In 1936, Turing published a paper conceiving of a "universal Turing machine".
Having told people he was trying to "build a brain", his theory was the first to consider feeding programmes into a machine as data, allowing a single machine to perform the functions of many -- just like today's computers.
The first version of Turing's Automatic Computing Engine (ACE) was completed by other scientists and engineers in 1950, then the fastest machine in the world.
"Inventing the computer is such a huge contribution it sounds strange to talk about there being an even greater contribution to that.
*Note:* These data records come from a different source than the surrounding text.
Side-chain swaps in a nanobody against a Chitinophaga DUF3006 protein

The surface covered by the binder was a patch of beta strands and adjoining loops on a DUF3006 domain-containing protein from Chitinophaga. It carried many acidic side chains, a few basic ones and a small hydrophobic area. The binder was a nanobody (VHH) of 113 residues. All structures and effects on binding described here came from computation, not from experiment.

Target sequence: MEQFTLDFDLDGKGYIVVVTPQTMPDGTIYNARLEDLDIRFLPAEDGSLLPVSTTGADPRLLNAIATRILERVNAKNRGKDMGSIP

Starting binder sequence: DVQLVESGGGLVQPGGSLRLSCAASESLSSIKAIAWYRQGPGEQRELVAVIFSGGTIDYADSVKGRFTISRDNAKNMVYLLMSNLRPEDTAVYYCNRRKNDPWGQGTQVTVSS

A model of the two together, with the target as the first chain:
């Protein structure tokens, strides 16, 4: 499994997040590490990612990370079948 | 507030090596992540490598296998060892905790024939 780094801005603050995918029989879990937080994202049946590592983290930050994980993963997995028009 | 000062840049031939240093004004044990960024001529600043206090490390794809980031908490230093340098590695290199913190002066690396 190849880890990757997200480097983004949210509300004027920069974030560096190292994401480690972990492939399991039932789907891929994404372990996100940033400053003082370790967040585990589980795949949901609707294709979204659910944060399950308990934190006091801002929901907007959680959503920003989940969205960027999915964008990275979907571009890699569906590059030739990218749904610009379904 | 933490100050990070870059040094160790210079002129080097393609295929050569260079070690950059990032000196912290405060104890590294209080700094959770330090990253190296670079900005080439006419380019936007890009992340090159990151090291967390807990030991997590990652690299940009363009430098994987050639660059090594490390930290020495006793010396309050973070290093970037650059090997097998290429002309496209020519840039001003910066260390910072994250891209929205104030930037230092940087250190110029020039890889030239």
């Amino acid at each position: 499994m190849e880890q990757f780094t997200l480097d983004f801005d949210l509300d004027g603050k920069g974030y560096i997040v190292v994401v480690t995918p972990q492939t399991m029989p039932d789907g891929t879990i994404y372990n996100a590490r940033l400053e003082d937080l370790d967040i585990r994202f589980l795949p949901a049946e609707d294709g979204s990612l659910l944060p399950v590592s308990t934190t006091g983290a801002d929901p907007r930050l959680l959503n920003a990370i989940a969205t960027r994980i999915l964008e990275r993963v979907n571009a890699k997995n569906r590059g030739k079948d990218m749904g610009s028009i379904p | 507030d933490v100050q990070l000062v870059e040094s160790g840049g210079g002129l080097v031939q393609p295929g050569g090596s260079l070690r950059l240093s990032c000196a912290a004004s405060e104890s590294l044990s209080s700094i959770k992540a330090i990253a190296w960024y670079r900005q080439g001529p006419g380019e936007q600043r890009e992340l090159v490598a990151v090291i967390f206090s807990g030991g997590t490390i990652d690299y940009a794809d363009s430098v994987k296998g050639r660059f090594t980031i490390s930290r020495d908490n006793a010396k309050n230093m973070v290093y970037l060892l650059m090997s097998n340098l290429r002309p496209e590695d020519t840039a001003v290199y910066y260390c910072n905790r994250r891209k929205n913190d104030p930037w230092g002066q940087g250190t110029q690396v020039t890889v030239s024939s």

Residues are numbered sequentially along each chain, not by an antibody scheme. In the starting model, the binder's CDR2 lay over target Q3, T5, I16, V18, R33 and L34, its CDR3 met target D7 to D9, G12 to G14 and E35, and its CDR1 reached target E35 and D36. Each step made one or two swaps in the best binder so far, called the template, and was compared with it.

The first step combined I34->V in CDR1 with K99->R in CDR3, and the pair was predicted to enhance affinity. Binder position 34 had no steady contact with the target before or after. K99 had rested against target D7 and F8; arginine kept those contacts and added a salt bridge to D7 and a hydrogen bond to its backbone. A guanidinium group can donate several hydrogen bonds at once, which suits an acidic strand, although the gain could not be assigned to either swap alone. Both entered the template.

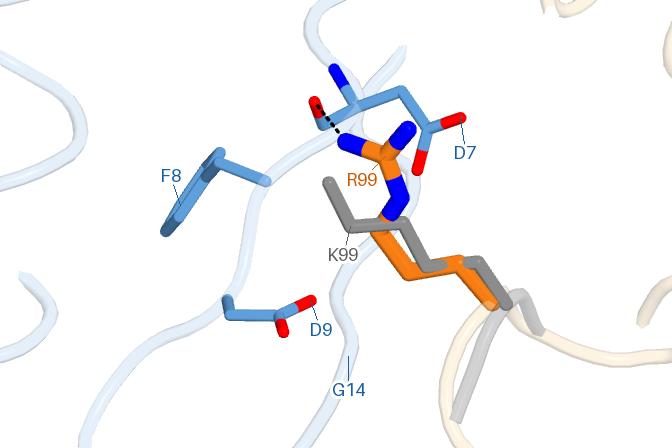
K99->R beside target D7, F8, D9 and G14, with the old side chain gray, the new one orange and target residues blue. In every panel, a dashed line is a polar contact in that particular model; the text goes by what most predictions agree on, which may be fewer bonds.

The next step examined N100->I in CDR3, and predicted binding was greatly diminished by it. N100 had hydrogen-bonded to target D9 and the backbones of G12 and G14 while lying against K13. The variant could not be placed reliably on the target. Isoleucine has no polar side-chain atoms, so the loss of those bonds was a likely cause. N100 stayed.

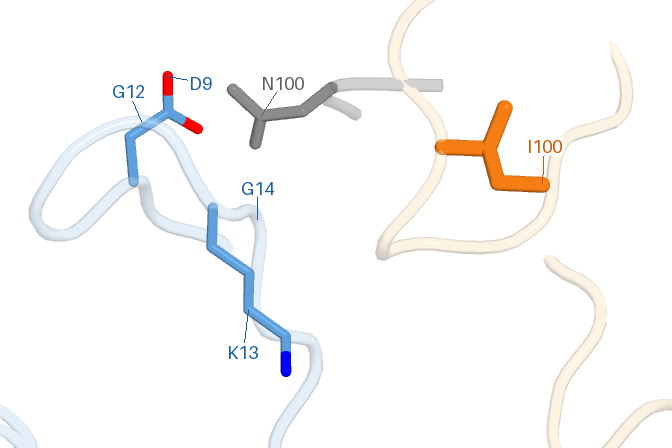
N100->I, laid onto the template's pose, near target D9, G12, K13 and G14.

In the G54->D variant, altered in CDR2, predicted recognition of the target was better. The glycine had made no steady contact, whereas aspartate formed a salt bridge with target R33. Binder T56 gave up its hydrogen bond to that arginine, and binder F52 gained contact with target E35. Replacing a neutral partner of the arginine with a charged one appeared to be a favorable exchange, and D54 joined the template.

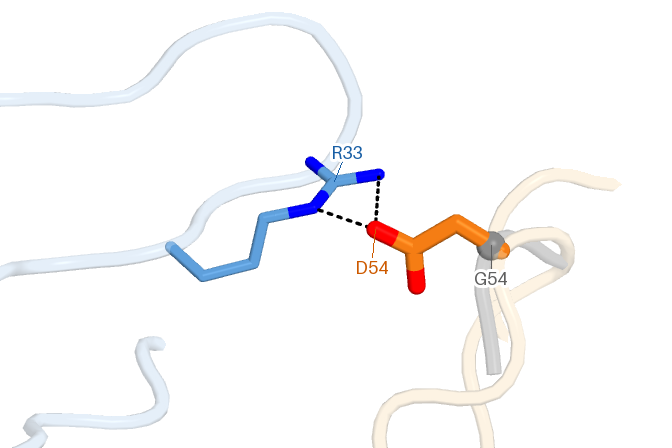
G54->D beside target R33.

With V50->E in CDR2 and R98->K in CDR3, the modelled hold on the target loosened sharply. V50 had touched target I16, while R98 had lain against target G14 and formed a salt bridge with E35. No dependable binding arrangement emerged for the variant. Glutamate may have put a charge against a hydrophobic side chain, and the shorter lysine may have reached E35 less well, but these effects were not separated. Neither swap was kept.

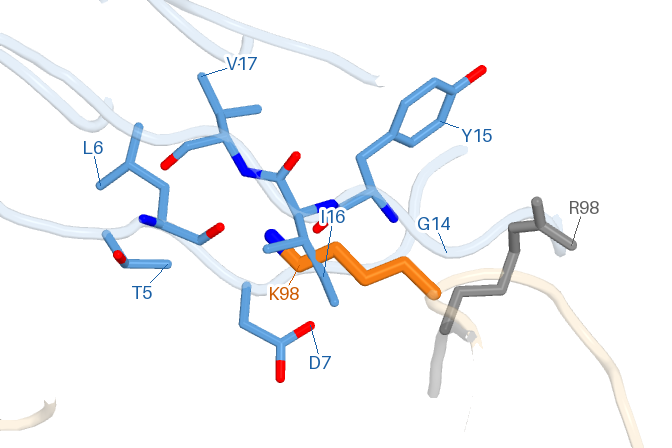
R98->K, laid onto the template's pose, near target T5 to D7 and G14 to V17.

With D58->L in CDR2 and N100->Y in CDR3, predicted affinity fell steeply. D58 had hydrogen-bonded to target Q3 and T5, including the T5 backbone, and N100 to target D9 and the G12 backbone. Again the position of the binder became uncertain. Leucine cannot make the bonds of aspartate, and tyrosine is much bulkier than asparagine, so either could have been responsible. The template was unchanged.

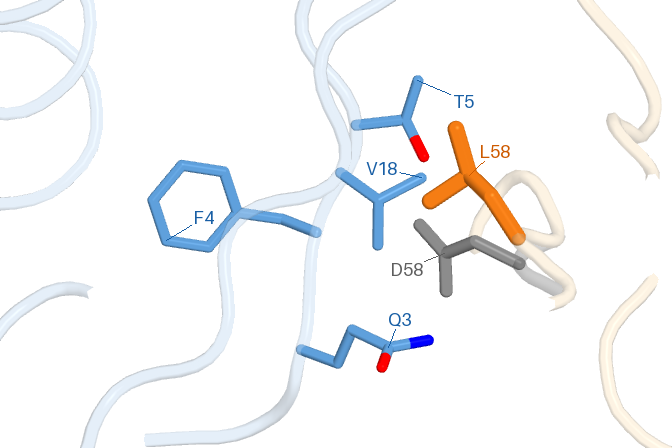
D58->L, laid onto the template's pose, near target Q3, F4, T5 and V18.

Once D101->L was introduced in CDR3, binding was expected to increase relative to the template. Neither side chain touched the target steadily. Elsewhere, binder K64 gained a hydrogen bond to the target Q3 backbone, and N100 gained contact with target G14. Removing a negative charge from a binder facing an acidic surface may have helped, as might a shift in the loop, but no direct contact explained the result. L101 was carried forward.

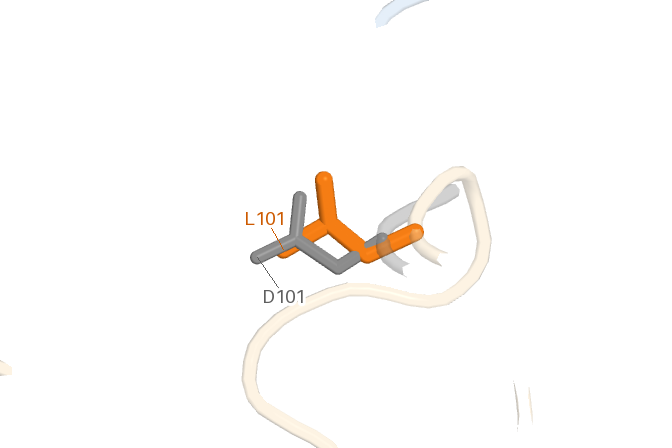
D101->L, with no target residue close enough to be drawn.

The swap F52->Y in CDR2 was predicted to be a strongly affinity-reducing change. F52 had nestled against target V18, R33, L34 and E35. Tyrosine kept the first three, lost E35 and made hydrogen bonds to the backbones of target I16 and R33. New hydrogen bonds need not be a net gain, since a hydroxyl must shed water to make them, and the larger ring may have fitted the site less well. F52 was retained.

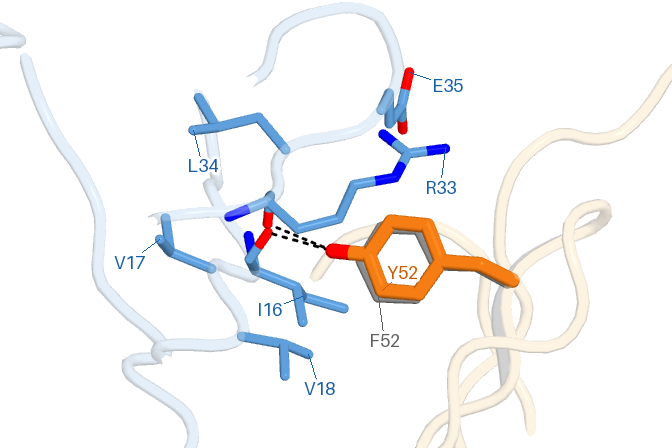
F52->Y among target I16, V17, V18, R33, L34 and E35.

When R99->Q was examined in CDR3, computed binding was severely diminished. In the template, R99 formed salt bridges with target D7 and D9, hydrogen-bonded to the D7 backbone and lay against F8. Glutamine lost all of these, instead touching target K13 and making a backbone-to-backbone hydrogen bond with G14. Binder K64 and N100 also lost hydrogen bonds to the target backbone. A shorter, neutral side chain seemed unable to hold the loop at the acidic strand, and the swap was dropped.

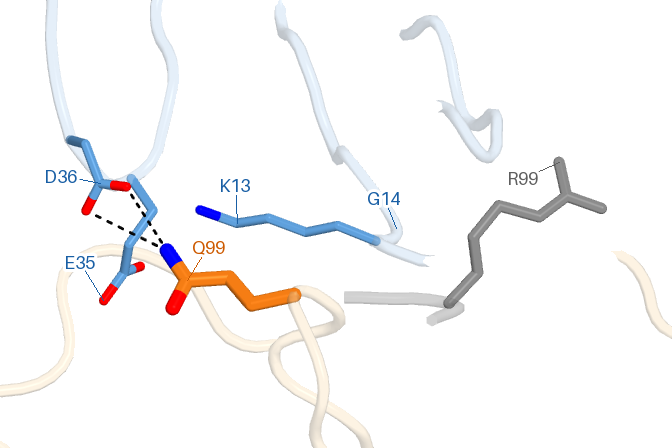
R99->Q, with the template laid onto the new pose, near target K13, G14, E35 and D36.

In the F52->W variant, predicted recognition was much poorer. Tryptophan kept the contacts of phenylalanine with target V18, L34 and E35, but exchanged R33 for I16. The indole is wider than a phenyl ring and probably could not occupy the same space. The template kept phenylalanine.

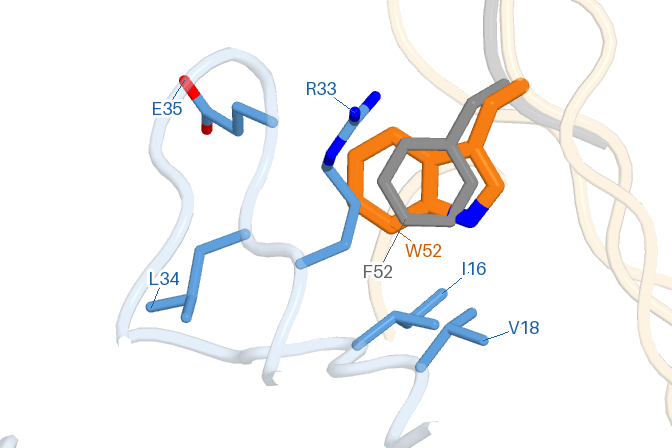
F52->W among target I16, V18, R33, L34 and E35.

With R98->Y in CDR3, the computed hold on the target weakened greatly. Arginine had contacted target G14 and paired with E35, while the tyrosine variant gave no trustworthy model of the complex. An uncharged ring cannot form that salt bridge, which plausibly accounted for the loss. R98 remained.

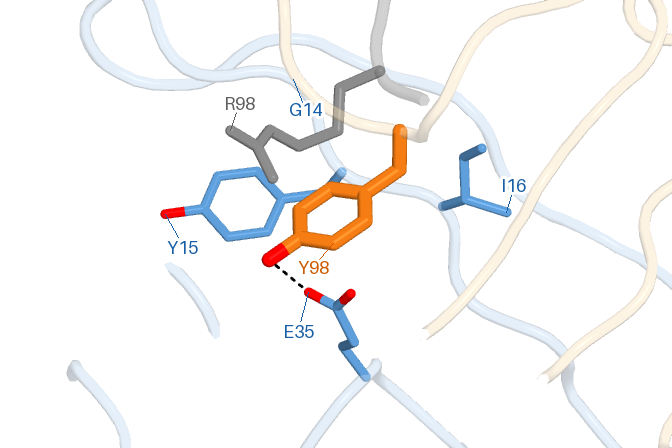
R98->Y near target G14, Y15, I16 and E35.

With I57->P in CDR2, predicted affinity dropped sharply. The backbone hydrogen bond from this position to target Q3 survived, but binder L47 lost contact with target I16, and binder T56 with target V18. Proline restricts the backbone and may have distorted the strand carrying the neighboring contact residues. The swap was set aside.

But I suppose his code-breaking contribution at Bletchley Park in terms of its impact on the world is even greater," said mathematical logician Jack Copeland.
Bletchley Park, northwest of London, housed the British decoding effort during World War II.
In work that remained secret until long after the war, Turing is credited with breaking the Enigma (pictured below) code used to encrypt communications between German U-boats operating in the North Atlantic, sinking merchant ships bringing much-needed supplies to the island nation.
Some historians have estimated that without this breakthrough, a war claiming millions of lives every year might have been prolonged.
In another incarnation, Turing developed a measure of artificial intelligence that is still applied today -- the so-called Turing Test which states that a machine would be truly intelligent if a human could not differentiate between its response to a question and that of another human.
Towards the end of his life, he published research on how organisms develop certain patterns, like stripes on a zebra or spots on a cow -- his most cited paper.